GRCh38 · COSMIC v92


This section shows a summary for the selected study (COSU identifier) or publication (COSP identifier). Studies may have been performed by the Sanger Institute Cancer Genome Project, or imported from the ICGC/TCGA. You can see more information on the help pages.

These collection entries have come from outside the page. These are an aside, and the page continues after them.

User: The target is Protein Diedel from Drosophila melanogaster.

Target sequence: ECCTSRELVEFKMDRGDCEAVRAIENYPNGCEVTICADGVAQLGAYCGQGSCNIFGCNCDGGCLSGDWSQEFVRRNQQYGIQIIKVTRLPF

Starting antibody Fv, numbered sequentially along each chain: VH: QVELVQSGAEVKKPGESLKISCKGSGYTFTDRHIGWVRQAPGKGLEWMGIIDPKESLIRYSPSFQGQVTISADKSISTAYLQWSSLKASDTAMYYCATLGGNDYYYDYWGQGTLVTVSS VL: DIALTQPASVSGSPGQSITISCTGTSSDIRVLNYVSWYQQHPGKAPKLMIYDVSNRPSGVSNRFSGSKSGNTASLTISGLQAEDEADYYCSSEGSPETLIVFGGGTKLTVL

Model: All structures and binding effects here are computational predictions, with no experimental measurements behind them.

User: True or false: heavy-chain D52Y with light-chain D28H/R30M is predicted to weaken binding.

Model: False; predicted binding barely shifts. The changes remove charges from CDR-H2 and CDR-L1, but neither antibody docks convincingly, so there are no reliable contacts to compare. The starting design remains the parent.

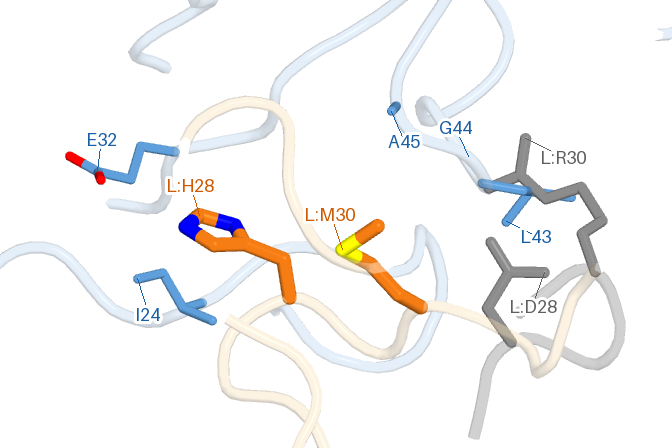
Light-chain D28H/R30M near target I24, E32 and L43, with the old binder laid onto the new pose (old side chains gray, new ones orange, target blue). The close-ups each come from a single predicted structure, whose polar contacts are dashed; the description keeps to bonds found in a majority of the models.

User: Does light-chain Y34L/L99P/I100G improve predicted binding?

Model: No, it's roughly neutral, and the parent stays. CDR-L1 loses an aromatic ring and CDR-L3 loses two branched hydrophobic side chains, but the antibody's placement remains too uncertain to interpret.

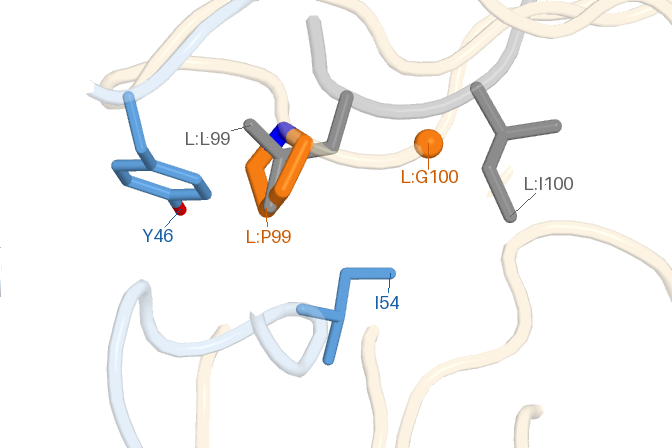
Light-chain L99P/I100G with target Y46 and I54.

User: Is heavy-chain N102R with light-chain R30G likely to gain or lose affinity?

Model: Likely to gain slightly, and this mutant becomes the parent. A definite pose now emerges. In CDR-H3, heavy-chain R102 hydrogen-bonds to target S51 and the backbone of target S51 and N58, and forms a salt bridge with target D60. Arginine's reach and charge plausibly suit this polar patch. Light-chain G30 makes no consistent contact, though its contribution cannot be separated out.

The coding genome of splenic marginal zone lymphoma: activation of NOTCH2 and other pathways regulating marginal zone development.
Paper ID
Rossi D, Trifonov V, Fangazio M, Bruscaggin A, Rasi S, Spina V, Monti S, Vaisitti T, Arruga F, Famà R, Ciardullo C, Greco M, Cresta S, Piranda D, Holmes A, Fabbri G, Messina M, Rinaldi A, Wang J, Agostinelli C, Piccaluga PP, Lucioni M, Tabbò F, Serra R, Franceschetti S, Deambrogi C, Daniele G, Gattei V, Marasca R, Facchetti F, Arcaini L, Inghirami G, Bertoni F, Pileri SA, Deaglio S, Foà R, Dalla-Favera R, Pasqualucci L, Rabadan R and Gaidano G
Division of Hematology and 9 Laboratory of Medical Informatics, Department of Translational Medicine, Amedeo Avogadro University of Eastern Piedmont, 28100 Novara, Italy.

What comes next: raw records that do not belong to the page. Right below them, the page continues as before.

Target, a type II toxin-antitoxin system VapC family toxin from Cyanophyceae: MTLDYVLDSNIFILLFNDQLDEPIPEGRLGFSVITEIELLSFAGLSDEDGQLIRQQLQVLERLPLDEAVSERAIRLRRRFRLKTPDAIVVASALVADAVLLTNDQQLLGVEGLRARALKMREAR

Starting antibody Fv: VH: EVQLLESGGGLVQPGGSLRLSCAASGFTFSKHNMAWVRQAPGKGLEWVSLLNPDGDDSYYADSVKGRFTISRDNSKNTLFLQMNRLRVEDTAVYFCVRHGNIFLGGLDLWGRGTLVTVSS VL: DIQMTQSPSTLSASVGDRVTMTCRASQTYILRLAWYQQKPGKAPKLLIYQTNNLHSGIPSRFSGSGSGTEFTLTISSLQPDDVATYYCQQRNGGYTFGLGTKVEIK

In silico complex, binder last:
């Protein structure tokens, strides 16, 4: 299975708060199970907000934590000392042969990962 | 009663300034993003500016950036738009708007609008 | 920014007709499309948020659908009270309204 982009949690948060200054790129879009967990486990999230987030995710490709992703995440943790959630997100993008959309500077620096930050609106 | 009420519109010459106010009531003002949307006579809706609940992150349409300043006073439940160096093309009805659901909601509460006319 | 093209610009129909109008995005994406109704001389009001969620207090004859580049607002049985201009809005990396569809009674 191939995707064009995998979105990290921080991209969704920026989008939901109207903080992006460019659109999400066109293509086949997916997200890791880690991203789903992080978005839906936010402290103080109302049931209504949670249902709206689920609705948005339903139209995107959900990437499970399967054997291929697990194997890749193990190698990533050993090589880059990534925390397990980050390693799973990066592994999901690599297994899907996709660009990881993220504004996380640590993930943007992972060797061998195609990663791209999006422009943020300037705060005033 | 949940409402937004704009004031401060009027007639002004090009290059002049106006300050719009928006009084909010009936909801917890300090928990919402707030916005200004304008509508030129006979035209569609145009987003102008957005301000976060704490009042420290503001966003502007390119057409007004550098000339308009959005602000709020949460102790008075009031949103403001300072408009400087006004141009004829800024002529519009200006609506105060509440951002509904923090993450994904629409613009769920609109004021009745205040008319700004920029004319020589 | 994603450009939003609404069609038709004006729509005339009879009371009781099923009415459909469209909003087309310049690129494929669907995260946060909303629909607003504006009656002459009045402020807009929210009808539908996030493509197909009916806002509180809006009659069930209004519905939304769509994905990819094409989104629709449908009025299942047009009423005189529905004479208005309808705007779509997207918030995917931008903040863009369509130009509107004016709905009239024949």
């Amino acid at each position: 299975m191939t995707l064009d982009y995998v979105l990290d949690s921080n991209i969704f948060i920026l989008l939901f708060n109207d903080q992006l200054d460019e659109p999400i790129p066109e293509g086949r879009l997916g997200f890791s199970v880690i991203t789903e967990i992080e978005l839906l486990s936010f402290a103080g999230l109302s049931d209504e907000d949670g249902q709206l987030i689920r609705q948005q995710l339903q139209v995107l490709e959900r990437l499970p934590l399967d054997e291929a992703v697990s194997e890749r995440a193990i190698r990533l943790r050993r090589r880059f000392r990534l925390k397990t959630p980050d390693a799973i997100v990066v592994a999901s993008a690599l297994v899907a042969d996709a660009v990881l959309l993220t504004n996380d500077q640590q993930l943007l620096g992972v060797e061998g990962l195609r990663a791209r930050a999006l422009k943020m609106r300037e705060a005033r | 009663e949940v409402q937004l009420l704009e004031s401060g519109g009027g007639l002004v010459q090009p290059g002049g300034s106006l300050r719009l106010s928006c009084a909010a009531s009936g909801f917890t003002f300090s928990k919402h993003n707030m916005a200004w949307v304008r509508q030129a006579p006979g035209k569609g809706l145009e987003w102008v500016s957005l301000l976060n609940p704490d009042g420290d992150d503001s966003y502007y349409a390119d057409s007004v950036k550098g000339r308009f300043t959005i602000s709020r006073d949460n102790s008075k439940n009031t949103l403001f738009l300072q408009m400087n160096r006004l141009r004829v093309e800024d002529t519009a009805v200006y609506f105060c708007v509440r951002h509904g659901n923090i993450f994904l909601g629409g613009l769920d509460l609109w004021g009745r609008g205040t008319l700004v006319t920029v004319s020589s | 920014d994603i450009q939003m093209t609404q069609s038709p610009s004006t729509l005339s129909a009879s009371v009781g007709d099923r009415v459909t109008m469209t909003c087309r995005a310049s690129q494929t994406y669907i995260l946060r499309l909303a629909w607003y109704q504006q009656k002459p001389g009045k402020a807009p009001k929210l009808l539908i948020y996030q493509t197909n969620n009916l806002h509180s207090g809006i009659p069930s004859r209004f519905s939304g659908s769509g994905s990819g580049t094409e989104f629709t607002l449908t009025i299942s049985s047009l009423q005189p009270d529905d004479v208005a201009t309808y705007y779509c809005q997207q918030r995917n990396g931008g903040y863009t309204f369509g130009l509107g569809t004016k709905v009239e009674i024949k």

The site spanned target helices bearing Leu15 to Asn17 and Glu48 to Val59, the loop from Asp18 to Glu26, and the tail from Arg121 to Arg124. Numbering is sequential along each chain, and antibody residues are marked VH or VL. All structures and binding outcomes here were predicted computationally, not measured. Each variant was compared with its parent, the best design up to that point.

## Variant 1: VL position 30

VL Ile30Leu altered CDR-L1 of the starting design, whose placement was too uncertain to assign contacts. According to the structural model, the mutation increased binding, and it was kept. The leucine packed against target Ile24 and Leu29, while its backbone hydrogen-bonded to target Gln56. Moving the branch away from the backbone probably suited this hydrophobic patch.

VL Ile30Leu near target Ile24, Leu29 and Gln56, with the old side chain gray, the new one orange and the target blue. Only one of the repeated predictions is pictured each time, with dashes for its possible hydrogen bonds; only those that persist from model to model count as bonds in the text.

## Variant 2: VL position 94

The Journal of experimental medicine, 2012;209(9):1537-51
ISSN: 1540-9538
PMID: 22891273 (view at PubMed or Europe PMC)
Splenic marginal zone lymphoma (SMZL) is a B cell malignancy of unknown pathogenesis, and thus an orphan of targeted therapies. By integrating whole-exome sequencing and copy-number analysis, we show that the SMZL exome carries at least 30 nonsilent gene alterations. Mutations in NOTCH2, a gene required for marginal-zone (MZ) B cell development, represent the most frequent lesion in SMZL, accounting for ∼20% of cases. All NOTCH2 mutations are predicted to cause impaired degradation of the NOTCH2 protein by eliminating the C-terminal PEST domain, which is required for proteasomal recruitment. Among indolent B cell lymphoproliferative disorders, NOTCH2 mutations are restricted to SMZL, thus representing a potential diagnostic marker for this lymphoma type. In addition to NOTCH2, other modulators or members of the NOTCH pathway are recurrently targeted by genetic lesions in SMZL; these include NOTCH1, SPEN, and DTX1. We also noted mutations in other signaling pathways normally involved in MZ B cell development, suggesting that deregulation of MZ B cell development pathways plays a role in the pathogenesis of ∼60% SMZL. These findings have direct implications for the treatment of SMZL patients, given the availability of drugs that can target NOTCH, NF-κB, and other pathways deregulated in this disease.